Destruction of a Time Lord
When you exterminate a time traveling race (like the Time Lords or Daleks) what does it mean?
Sure it's one thing to trick them into blowing up their own sun at such and such a date. But, what about the people away from home at the time? What about all the time travellers roaming around?
Somehow, all of the Time Lords (and most of the Daleks) anywhere and anywhen have been annihilated. Talk about a butterfly effect!
What about earlier incarnations of the Doctor?
Actually, I got the impression that the Time Lords mostly sat around their council chambers debating possible threats to the timeline and, upon discovering one, co-ercing renegades (Time Lord who refuse to sit around their council chambers debating...) into fixing the problem.
There were at least three renagade time lords beside him: the Monk, the Master, and the Warlord (whom I suspect was the Master before anyone thought to call him that).
In the "Trial of the Timelord" season, we learn that the motivating character, a masked Timelord entitled "The Valeyard", was in fact a future "evil" incarnation of The Doctor.

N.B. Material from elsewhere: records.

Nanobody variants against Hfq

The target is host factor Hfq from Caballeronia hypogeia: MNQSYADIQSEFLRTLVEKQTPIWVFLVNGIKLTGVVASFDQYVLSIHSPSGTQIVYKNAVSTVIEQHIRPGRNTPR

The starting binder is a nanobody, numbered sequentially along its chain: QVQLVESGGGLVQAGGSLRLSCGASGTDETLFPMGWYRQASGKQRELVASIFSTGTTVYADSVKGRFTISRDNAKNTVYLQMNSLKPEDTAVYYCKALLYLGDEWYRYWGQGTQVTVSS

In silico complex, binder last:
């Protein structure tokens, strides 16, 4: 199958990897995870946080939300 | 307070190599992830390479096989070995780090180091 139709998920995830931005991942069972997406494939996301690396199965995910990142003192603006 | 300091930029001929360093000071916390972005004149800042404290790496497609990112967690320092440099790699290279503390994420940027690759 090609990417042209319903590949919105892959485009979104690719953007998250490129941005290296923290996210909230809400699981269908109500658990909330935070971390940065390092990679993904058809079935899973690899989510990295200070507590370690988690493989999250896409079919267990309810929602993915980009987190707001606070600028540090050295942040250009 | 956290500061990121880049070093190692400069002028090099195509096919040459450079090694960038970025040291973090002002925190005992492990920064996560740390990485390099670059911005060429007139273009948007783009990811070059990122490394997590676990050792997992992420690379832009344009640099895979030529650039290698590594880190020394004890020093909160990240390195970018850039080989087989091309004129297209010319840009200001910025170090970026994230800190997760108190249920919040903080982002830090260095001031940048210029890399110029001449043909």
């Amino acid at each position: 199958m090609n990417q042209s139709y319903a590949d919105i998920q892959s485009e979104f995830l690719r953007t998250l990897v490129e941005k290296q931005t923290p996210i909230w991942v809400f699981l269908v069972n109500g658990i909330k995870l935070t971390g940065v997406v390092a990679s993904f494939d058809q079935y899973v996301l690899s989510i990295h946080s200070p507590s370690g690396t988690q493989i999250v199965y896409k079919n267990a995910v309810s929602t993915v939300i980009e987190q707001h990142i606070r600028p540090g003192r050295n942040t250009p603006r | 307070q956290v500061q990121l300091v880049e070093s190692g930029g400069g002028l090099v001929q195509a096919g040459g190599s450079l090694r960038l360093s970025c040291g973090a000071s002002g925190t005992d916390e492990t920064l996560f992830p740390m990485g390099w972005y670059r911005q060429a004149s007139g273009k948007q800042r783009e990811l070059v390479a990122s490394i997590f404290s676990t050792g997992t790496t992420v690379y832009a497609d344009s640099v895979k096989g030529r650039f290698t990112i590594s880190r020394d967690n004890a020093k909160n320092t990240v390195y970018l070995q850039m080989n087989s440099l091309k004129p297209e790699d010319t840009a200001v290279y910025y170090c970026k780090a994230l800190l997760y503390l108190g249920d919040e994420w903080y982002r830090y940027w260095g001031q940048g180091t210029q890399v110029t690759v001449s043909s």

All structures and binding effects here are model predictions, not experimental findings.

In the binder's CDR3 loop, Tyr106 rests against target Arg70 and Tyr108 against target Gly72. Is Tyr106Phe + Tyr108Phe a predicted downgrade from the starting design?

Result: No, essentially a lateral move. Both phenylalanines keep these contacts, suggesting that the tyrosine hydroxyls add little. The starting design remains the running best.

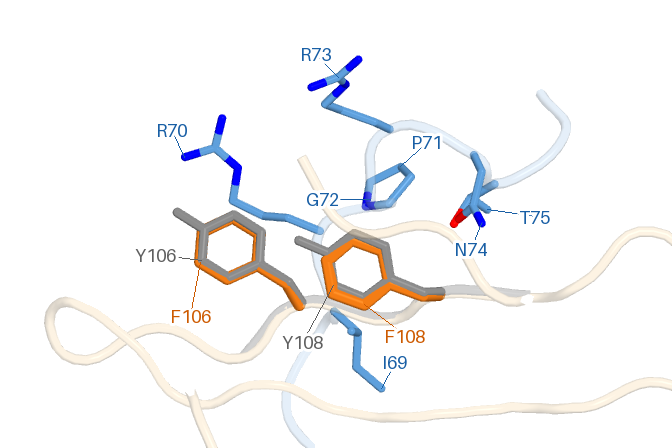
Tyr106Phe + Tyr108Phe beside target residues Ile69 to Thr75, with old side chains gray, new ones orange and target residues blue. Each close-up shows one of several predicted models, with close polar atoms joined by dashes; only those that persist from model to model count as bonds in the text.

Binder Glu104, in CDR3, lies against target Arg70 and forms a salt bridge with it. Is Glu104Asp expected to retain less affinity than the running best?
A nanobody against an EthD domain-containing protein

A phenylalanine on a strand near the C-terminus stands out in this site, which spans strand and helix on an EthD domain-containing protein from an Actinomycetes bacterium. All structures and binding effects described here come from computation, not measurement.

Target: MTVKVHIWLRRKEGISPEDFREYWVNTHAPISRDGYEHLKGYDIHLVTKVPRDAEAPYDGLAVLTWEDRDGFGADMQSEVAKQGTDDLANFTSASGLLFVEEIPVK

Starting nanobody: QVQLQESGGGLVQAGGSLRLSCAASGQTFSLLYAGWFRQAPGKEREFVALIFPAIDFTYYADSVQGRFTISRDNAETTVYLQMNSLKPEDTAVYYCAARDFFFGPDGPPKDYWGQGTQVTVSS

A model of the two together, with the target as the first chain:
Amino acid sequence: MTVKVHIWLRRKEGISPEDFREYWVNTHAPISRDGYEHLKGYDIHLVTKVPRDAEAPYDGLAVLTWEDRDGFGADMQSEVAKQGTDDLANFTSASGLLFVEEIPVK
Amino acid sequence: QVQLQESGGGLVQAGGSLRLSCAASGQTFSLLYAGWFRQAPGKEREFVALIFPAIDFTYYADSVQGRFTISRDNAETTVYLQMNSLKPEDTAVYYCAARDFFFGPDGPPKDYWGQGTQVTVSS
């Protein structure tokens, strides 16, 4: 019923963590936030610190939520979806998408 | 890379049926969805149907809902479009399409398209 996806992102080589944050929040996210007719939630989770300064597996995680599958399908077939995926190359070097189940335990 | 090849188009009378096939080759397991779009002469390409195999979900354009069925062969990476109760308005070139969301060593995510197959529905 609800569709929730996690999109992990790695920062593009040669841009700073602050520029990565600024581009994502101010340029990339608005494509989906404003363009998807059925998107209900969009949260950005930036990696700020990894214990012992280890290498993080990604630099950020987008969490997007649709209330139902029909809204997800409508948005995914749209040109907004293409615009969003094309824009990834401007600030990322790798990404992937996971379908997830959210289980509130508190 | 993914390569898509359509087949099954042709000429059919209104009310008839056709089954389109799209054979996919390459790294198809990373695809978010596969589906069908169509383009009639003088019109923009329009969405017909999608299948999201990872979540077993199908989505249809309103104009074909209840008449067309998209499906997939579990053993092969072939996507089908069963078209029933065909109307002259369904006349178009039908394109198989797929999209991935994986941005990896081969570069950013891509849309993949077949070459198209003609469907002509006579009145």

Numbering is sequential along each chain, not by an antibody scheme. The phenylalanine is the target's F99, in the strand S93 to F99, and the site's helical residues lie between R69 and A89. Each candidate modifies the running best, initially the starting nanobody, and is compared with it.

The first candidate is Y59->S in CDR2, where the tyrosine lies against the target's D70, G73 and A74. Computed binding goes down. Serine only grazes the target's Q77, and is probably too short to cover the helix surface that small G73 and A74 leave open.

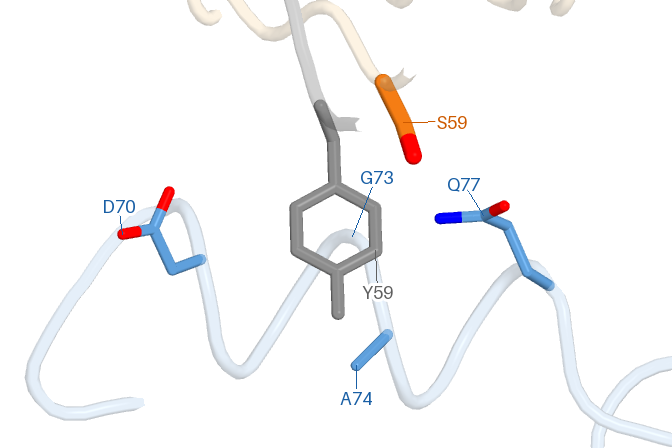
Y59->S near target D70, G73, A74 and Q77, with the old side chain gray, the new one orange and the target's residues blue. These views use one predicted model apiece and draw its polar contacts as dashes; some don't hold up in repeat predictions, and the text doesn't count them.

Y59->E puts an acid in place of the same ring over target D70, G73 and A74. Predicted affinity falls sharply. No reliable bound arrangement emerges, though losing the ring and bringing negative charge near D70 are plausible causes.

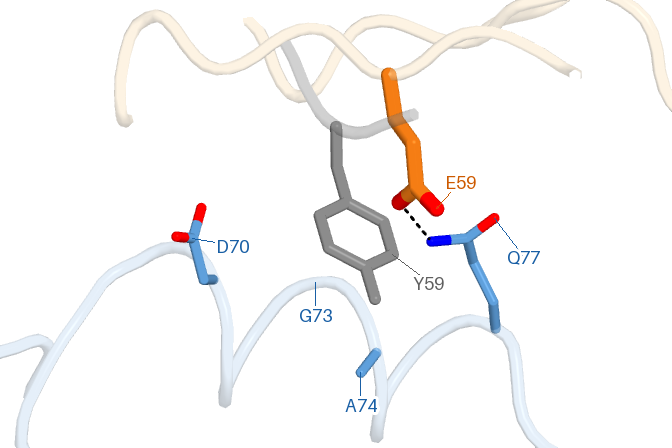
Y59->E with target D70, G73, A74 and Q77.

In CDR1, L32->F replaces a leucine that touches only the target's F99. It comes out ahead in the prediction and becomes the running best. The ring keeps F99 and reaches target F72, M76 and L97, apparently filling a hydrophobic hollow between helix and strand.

Just why he was persecuting his earlier self, I've forgotten (if they ever said). But the net result was the revelation that the Time Lords had been plotting to secretly destroy Earth in a way that wouldn't be traced to them.
Again, I don't remember an explanation of why.
So, maybe the Valeyard wasn't so evil after all?
Neither incarnation 9 (Eccleston) or 10 (Tennant) of the Doctor seem all that stable.
Yet, #9 was still unable to bring himself to destroy an Earth in the far future to finish off the remaining Daleks, even given his own argument that humanity would survive through all its colonies.
What's my point? I don't know. I just suddenly had to vent.